‘A woman and half my lands to kill last wolf’
Published at 12:00, Saturday, 31 December 2011
THERE has been talk since 1999 about the merits of bringing back the wolf to the British Isles as a way of controlling the deer population in Scotland.
The final Scottish wolf was killed in the 18th century but Humphrey Head, near Allithwaite on Morecambe Bay is claimed to be where the last English wolf met its end.
A romantic version of the hunt – including knights in armour and a wedding – is told in a late Victorian book called The Last Wolf by Mrs Jerome Mercier which was published by J Wadsworth of Main Street, Grange.
It transports its readers back to the 14th century when the Morecambe Bay sands were a highway for travellers and raiders from the North.
She notes: “Now, as the sands themselves were full of danger at low tide, so was the sea at high tide; for Scottish lords came over in their barques, glad to annoy and rob any of the subjects of the English king.
“To keep these lords in awe, castles were built along the Morecambe coast, and of these Arnside was one.”
Margaret, 15, of Arnside Tower, hears talk of a great hunt to slay the last wolf in England, one which has taken many sheep, and shares it with her friend Adela, an orphan niece and ward of Sir Edgar Harrington of nearby Wraysholm.
Adela – along with half the lord’s lands – was offered as the prize for the knight killing the wolf.
Along comes a stranger knight in armour, fresh from the crusades to the Holy Land on a milk-white Arabian horse who would not remove his visor or reveal his true identity before the hunt.
Could he be the estranged son of Sir Edgar and childhood admirer of Adela?
The knight, owner of the wooded Holme Island, gave his name as the mysterious John Delisle.
Tradition held that “Adela of Wraysholm was truly very beautiful. Her clear skin was of creamy hue; her brown hair lay soft as satin on either side of her sweet face.”

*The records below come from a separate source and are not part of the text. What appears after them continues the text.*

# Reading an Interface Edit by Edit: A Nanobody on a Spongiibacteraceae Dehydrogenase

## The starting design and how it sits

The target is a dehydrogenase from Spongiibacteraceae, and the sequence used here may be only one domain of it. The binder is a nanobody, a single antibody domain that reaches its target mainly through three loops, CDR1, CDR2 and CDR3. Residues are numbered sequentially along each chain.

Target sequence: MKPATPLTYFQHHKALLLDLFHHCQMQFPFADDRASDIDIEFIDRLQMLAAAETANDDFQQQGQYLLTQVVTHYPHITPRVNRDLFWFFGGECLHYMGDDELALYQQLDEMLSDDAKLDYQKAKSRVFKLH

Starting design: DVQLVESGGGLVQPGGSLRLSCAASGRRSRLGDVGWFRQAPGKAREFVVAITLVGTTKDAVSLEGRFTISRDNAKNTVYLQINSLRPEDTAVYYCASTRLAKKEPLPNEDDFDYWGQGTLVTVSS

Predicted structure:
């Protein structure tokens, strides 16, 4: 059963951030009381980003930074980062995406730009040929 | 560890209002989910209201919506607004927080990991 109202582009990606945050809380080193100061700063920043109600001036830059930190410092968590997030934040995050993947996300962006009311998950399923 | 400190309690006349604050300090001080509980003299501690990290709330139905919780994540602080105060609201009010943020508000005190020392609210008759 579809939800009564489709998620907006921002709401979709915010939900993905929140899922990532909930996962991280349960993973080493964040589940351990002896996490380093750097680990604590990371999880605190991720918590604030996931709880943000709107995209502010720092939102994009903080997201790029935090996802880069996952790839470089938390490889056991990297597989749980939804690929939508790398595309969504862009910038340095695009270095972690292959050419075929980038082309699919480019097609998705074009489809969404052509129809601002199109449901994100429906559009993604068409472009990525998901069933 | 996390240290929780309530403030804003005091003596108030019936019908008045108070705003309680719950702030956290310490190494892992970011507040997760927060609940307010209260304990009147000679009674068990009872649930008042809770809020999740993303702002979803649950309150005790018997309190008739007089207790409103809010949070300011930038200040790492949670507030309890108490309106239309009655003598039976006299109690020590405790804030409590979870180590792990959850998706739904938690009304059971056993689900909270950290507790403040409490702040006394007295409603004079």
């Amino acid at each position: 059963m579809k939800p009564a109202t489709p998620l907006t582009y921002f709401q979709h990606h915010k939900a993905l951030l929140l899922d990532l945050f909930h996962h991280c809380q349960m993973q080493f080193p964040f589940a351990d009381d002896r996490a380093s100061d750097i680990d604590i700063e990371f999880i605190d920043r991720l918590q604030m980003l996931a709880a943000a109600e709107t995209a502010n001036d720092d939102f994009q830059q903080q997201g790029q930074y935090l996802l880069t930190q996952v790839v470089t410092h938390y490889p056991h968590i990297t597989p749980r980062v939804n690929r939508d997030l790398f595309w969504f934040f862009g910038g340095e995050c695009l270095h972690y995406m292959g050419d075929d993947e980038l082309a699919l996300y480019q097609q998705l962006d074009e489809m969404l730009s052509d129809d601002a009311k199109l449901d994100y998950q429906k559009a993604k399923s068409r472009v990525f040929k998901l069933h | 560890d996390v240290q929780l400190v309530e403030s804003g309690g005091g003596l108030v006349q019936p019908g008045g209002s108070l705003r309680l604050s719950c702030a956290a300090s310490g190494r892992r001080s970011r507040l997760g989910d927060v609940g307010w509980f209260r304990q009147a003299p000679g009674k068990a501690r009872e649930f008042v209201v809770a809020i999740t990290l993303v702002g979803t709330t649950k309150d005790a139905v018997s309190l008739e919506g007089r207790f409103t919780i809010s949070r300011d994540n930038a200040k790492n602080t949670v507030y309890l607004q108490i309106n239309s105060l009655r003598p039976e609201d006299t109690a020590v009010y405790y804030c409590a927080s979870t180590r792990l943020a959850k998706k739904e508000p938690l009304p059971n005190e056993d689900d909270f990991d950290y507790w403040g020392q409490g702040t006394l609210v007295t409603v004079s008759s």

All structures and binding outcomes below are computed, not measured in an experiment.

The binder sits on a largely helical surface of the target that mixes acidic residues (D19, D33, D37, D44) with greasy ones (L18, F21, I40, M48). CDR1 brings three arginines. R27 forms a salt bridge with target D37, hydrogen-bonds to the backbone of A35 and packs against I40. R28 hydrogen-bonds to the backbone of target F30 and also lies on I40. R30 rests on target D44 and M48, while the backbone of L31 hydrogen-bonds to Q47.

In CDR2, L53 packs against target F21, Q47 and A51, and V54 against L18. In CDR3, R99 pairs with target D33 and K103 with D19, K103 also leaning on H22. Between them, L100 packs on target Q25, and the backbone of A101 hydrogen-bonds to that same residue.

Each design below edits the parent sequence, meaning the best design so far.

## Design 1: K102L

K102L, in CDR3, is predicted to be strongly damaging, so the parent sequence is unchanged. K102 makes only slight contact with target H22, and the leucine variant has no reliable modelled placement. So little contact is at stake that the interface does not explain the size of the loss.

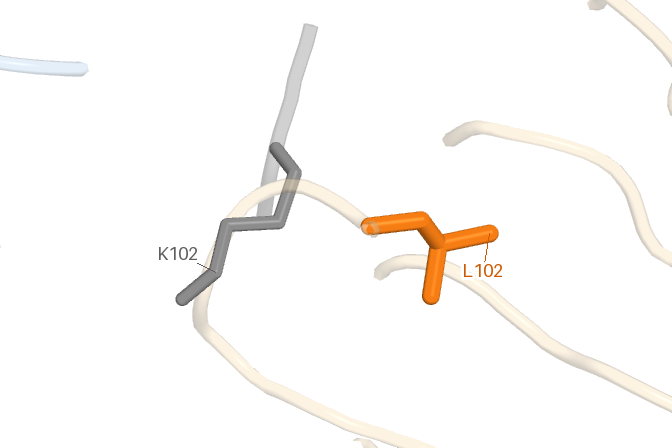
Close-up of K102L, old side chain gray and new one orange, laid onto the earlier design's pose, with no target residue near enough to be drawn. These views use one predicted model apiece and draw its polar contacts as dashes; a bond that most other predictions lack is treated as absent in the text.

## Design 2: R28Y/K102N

The hunt was to start from Wraysholm with the stranger knight’s main rival being the Knight of Leyburne on a Flemish horse.
The book notes: “With the first dawn, a horn was blown to arouse the slumberers.
“They started up, and all was soon life and bustle; the knights looking to their horses and harness, the cooks busily preparing an ample breakfast.”
The chase went on for many hours.
The book notes: “The grisly wolf, strong and cunning, led them over Kirkhead and Holker to Newby Bridge.
“There he plunged into the brawling Leven, and over it after him went pack and crewe.
“On through woodland glen and over wild hill they go, in clamorous dash, till the grey beast finds brief shelter in the recesses of Coniston Old Man.”
The hunters rested before the dogs picked up the trail and went by Esthwaite and the shores of Windermere to Gummers How.
It was all over at Humphrey Head, near Allithwaite, the tallest limestone cliff in Cumbria.
The stranger knight speared the wolf before removing his visor and revealing himself as the son of Sir Edgar.
The next stop was Cartmel Priory for an on-the-spot wedding ceremony by the Prior without any Hollywood trimmings.
Sir Edgar is supposed to have said: “And here is our old grey enemy, the last wolf in England, stone dead.
“King Edward will rejoice over his head.
“Our stranger knight has claimed his prize right gallantly, and the lady seems nothing loth.”